*** Opening Records for this task ***

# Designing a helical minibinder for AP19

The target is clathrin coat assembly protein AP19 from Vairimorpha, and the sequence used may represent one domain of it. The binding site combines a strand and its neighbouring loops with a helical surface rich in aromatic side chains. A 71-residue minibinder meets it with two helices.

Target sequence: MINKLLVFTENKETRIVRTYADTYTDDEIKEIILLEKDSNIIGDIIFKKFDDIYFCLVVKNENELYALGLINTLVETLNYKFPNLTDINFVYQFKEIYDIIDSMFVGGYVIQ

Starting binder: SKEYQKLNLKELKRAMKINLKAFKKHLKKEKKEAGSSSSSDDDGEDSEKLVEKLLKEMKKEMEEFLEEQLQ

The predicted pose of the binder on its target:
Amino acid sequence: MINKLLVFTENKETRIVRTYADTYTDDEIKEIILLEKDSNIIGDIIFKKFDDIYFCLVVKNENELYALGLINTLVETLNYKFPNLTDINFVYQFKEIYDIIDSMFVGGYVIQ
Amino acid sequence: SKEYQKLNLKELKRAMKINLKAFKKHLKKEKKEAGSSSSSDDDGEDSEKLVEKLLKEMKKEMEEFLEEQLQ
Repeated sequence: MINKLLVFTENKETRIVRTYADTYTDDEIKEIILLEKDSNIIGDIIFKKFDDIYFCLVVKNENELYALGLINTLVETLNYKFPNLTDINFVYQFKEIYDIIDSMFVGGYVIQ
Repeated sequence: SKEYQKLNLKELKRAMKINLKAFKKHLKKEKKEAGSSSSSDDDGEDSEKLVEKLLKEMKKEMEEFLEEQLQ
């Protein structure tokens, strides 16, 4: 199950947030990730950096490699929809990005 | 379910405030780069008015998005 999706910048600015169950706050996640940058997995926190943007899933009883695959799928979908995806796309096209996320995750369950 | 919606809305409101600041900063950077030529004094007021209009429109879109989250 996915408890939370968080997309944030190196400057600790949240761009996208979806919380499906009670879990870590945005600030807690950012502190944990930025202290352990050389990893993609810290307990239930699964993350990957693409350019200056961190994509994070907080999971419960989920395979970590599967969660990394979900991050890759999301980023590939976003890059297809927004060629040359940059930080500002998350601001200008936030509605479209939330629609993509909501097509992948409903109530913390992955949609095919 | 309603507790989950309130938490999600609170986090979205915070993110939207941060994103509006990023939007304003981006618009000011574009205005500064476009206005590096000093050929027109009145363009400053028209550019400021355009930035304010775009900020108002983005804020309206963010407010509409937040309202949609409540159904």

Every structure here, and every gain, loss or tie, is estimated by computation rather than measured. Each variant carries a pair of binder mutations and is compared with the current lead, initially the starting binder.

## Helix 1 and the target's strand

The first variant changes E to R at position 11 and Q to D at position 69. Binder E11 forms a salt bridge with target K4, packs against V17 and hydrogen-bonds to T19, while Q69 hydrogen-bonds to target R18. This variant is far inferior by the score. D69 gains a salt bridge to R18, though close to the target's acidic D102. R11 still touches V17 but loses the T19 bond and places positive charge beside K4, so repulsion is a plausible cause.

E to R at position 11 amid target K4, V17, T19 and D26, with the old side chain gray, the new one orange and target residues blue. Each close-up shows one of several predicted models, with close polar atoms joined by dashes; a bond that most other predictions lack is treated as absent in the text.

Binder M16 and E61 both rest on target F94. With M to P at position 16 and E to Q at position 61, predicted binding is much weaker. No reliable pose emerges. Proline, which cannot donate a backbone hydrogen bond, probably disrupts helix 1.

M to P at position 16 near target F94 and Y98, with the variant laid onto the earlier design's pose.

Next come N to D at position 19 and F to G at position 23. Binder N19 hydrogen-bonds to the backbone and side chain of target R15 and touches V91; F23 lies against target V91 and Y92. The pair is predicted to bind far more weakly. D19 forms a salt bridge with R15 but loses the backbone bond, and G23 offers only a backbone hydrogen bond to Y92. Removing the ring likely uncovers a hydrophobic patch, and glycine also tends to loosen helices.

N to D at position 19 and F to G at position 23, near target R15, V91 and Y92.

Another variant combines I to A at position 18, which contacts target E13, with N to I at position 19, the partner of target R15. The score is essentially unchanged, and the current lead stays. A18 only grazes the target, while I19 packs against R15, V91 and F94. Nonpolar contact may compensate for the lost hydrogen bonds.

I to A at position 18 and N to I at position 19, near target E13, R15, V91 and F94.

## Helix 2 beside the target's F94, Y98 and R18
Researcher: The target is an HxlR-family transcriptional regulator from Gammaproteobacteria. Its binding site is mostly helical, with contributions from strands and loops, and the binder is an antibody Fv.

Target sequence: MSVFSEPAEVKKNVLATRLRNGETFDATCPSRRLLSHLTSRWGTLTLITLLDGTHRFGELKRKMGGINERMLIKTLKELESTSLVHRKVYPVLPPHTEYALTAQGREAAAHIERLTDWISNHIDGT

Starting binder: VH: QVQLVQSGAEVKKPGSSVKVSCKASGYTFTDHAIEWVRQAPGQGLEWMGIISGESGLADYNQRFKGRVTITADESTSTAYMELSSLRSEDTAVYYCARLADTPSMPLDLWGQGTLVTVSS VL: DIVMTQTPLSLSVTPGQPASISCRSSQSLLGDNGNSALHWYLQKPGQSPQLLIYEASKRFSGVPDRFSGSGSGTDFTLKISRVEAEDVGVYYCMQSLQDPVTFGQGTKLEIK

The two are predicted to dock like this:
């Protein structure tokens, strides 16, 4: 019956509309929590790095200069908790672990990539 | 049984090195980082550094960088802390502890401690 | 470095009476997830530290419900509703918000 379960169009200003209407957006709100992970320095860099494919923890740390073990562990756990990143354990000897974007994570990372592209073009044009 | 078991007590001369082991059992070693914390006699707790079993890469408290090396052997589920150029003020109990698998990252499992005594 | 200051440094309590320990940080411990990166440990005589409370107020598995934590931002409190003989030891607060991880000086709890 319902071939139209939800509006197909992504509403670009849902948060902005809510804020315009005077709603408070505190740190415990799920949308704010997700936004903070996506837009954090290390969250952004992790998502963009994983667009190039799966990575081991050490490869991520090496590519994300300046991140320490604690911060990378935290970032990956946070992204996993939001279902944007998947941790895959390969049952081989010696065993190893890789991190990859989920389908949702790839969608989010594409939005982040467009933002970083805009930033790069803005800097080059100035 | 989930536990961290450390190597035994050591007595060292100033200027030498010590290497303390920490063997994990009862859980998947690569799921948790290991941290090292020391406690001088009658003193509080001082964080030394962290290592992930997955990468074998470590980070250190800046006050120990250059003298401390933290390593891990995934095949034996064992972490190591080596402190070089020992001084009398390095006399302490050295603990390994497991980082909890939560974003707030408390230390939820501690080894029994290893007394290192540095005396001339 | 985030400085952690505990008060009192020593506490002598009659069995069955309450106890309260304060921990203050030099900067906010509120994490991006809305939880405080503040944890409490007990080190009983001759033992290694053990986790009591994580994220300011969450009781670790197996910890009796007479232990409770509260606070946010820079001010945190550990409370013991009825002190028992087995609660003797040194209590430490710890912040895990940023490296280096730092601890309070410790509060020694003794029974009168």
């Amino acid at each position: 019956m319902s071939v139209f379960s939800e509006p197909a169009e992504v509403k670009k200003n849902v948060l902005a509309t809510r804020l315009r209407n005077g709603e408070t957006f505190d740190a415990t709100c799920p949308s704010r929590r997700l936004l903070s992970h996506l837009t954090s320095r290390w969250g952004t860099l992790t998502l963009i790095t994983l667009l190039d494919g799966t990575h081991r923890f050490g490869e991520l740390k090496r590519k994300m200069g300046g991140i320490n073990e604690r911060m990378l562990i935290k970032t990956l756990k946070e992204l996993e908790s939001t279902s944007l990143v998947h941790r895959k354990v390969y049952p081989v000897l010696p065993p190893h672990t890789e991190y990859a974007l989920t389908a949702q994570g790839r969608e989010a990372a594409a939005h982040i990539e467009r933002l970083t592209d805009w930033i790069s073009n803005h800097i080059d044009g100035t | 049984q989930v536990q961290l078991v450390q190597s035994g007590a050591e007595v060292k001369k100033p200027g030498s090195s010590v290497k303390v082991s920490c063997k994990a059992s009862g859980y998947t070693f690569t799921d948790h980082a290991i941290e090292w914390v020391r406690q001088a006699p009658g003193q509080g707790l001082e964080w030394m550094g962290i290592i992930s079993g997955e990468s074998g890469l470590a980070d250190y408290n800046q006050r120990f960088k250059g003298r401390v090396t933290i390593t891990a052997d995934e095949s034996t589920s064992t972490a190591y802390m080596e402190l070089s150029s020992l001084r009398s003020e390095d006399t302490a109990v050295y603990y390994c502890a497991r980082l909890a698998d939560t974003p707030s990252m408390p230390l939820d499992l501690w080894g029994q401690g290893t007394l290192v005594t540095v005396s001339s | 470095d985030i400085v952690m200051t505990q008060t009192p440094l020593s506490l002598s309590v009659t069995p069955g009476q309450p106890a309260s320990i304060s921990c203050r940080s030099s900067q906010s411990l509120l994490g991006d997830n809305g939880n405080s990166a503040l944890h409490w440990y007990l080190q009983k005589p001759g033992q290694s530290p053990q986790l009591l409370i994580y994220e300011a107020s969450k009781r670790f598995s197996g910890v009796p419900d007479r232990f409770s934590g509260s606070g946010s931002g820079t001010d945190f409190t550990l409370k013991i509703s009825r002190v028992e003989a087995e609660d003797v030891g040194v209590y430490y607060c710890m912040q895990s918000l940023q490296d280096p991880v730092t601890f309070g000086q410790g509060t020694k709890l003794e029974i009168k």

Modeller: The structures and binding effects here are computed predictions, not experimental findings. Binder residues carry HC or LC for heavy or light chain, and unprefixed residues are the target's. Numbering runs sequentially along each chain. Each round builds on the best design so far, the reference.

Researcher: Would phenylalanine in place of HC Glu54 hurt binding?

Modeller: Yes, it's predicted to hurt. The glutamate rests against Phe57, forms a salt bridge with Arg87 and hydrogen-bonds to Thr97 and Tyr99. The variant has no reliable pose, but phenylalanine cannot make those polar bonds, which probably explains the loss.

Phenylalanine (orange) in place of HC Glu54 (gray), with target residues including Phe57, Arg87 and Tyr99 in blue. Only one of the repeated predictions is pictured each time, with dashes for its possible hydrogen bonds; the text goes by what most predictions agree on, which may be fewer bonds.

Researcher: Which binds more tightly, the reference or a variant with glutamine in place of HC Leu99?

*** Closing Records for this task ***

* **Your objective**: Report how many lines in the data include the word "close", and give nothing but the count.

* **Final answer**: 2